The summary is this. The Wompanog people did help The Pilgrims when they arrived, in hopes that the English would help defend them against enemies. In return the English stole their land, enslaved them, and simply killed many of them.

We think of the First Thanksgiving as that one meal in the autumn. But the English had a Thanksgiving meal after every Good Thing that happened. Like some years after that first terrible winter when they encircled the Wompanog village and lit it on fire and then shot anyone who tried to run out of the flames. That was a huge success, and they gave thanks accordingly.

So why do we have Thanksgiving?

In the late 19th and early 20th century there was a strong influx of immigrants, and the people who were here earlier than they needed to establish a hierarchy. “We’re better than you, we’ve been here longer.” So they invented some holidays like Thanksgiving to create that narrative.

In 1970 there was a “recreation” of the first Thanksgiving on Martha’s Vineyard, the ancestral home of the Wompanog.
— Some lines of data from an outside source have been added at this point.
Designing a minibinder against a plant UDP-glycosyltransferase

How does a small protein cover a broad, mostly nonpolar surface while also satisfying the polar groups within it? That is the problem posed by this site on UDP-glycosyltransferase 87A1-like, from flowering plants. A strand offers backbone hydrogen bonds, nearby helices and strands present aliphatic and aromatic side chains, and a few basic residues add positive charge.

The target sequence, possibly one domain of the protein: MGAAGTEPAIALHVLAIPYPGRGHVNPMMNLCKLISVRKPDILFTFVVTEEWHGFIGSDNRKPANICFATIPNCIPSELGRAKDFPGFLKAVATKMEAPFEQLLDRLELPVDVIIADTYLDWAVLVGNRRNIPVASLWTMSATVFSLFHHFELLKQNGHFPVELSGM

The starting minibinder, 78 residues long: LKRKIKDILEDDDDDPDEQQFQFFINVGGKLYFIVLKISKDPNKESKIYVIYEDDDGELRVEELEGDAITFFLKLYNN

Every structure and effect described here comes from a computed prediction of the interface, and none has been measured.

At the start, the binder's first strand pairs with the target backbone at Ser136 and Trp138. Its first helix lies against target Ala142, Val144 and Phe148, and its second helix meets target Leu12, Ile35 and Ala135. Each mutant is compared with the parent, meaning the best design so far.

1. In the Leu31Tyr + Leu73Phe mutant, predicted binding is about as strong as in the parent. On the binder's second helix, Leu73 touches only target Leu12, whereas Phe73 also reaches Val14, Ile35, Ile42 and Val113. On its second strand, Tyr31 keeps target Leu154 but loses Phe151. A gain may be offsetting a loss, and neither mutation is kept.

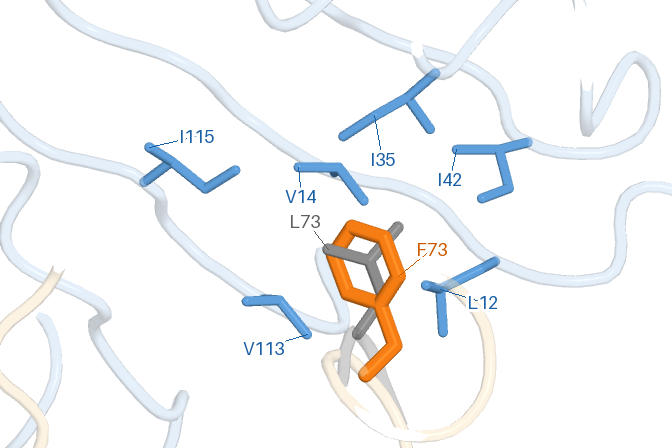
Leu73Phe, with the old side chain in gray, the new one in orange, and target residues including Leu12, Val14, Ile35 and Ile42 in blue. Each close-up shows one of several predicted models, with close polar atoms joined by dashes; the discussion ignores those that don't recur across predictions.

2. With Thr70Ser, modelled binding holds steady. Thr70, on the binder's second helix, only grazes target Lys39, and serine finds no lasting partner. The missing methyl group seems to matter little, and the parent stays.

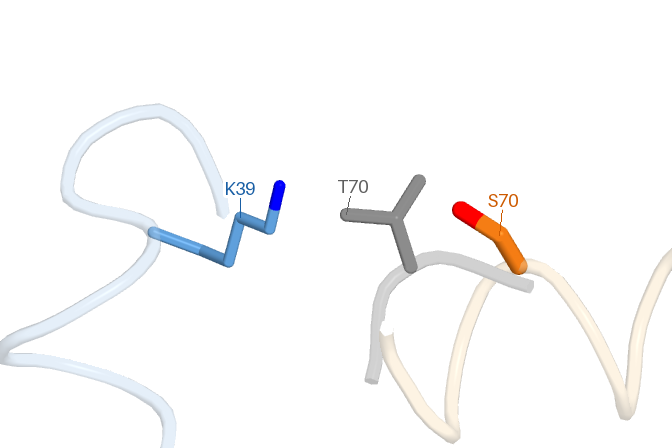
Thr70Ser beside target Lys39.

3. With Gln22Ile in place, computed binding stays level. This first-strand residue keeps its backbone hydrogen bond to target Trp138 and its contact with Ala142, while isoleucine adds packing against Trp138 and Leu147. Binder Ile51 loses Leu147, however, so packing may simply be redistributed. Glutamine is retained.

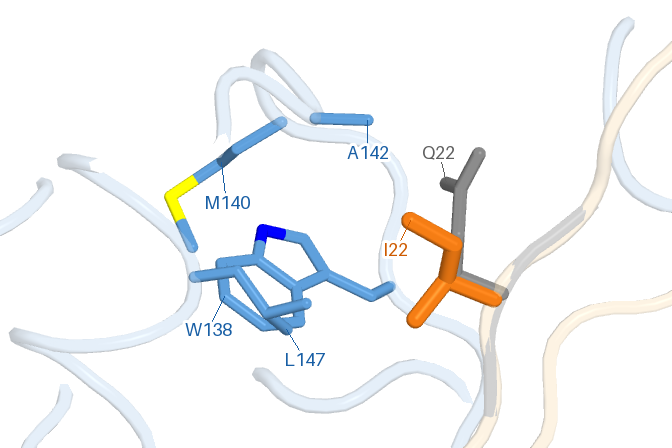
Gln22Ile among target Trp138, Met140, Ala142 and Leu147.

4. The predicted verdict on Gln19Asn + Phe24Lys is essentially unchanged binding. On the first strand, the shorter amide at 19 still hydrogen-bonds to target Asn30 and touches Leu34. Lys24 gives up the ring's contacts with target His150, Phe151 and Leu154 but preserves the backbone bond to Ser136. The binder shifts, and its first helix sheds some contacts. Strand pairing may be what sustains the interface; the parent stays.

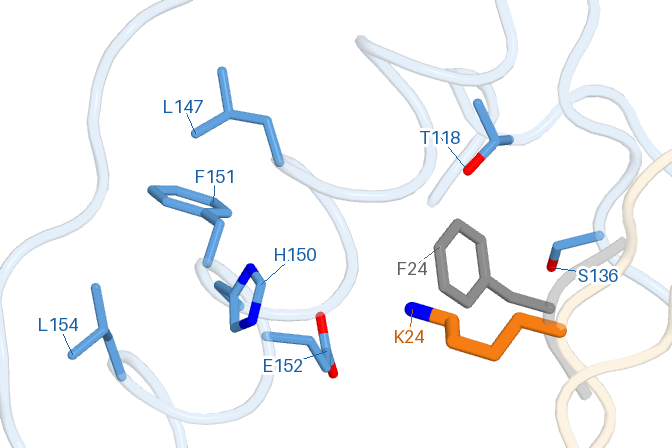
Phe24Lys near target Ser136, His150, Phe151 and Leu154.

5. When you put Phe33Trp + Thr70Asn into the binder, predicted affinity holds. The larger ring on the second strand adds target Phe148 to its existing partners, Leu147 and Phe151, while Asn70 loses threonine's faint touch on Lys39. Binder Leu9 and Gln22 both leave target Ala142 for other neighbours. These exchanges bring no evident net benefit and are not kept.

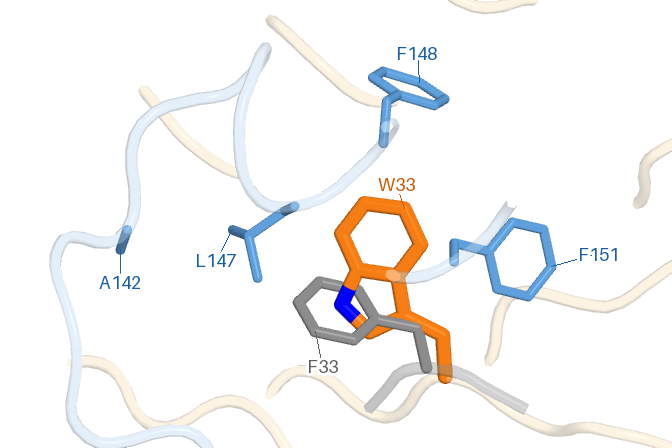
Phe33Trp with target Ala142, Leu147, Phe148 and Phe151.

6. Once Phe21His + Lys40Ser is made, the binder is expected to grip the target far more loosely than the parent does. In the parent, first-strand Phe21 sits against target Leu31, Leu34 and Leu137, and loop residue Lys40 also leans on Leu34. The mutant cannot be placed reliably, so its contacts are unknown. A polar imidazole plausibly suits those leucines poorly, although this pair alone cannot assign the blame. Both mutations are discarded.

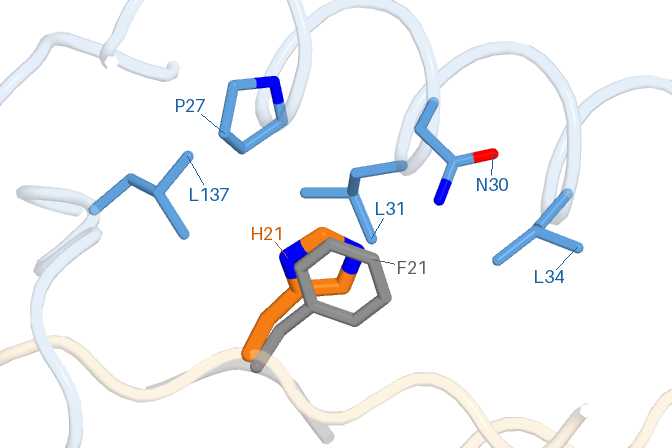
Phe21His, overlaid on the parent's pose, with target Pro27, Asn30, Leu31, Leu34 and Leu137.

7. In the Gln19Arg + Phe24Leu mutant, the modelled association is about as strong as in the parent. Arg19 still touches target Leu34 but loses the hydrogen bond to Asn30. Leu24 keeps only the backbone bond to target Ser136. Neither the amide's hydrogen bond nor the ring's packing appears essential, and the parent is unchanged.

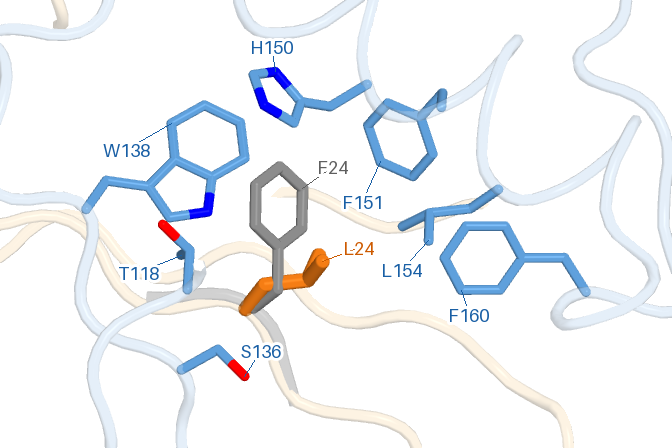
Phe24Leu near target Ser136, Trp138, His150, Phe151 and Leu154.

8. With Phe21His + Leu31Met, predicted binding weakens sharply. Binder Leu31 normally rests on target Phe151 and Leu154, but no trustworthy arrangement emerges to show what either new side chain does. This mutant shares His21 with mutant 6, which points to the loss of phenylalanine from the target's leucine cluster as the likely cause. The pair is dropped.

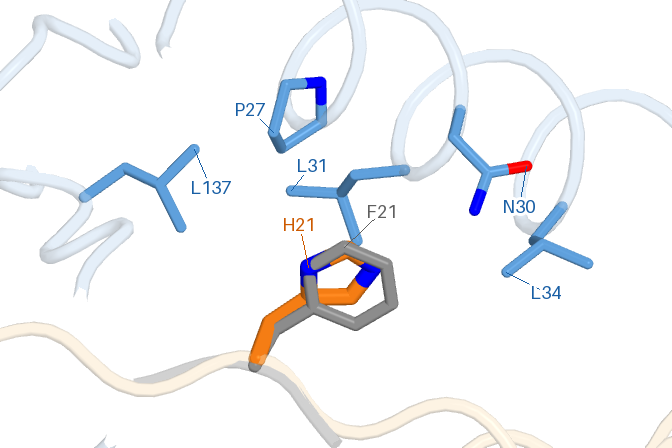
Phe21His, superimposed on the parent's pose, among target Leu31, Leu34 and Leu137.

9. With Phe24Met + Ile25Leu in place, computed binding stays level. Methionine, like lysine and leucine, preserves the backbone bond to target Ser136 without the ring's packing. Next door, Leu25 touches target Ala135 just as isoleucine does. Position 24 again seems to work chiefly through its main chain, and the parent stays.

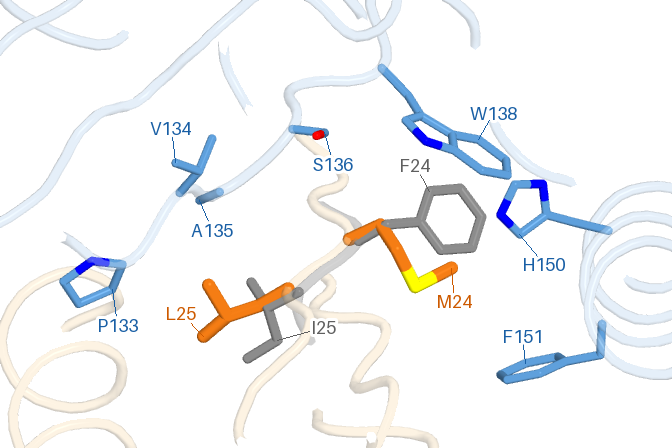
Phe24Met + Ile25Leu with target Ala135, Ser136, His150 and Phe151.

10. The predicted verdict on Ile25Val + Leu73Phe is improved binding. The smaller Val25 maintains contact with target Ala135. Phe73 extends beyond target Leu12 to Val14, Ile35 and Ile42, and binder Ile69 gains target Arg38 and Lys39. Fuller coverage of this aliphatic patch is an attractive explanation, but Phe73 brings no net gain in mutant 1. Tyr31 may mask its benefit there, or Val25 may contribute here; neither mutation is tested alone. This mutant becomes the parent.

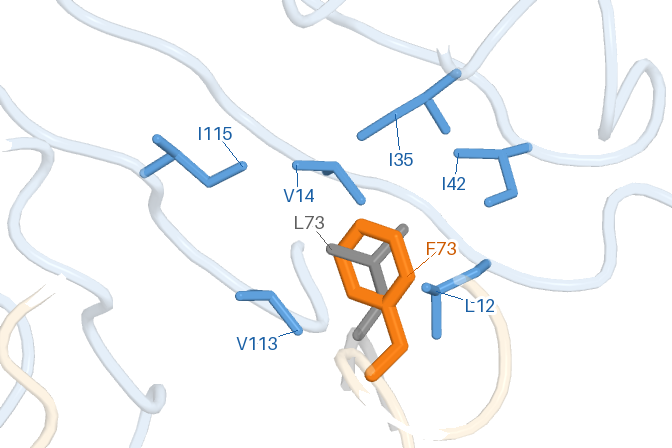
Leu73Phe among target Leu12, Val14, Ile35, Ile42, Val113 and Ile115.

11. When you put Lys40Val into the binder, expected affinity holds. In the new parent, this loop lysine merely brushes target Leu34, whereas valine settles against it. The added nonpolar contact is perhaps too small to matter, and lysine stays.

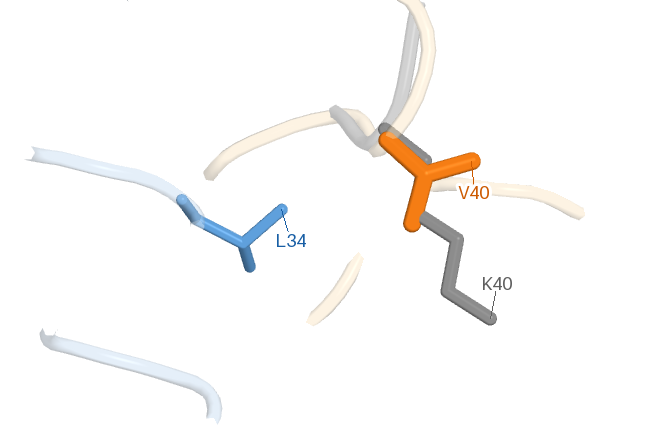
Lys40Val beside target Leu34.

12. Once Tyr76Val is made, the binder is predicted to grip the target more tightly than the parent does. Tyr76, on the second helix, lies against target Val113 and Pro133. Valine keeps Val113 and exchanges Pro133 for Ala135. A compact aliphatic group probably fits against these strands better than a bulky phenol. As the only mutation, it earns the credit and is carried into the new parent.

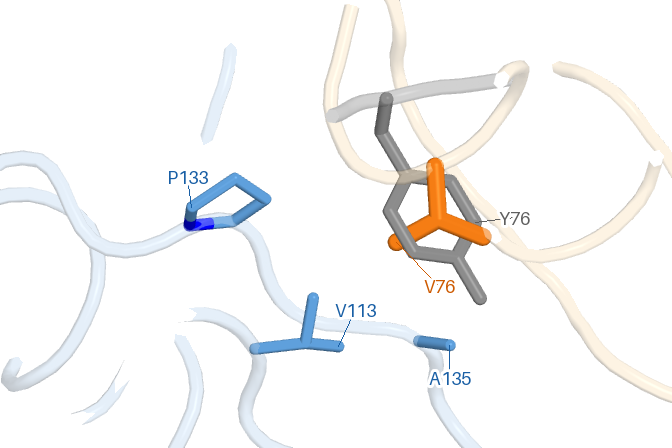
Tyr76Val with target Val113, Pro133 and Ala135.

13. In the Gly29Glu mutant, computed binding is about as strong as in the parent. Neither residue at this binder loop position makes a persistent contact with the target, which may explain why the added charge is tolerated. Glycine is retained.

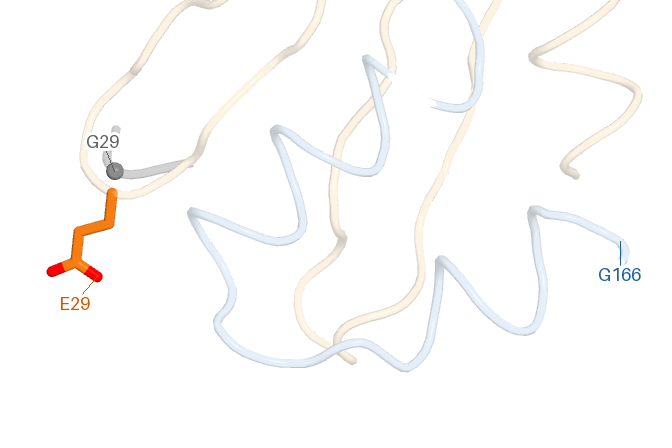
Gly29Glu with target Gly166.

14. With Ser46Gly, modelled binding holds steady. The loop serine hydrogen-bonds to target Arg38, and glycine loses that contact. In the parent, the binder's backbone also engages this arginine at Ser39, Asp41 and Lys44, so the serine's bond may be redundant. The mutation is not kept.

At the last minute someone said “Hey! We should invite the Indians too!”, so they invited a leader of the tribe. He prepared a speech that explained what had really happened and people were horrified. They told him he couldn’t give it, and they would write him a “proper” one to read. He refused and lead a protest outside the event. Now the Wompanog hold a National Day Of Mourning on the day the rest of us celebrate.

What to do?

A few days after we listened to the episode, Cate said to me “So what are we going to do about Thanksgiving? I don’t want to celebrate that.” We had a long talk about it, and came to some conclusions.

For me personally, Thanksgiving has never been about that narrative of the Pilgrims and the Indians, but by the same token that smacks of “the confederate flag isn’t about racism”, and I don’t want to go there either. (It also gives me a tiny bit of empathy for people who grew up loving that flag disconnected from its history of racism) What we decided is to keep having a family meal and giving thanks to God for the goodness He’s brought to our lives, while at the same time educating our children, our family, and the people around us about the history of what actually happened.

The classic Thanksgiving narrative is just that, a narrative. If we can CHANGE the narrative to be about the truth then we can make the world a better place, and be truly thankful for the right things.

Wrapping up

The host of the podcast asked that we share it around, and help bring a wider awareness of what happened. So if you have some time, give it a list. The whole podcast is called Cheat! and is VERY good. This episode was titled “No Thanks(giving)“.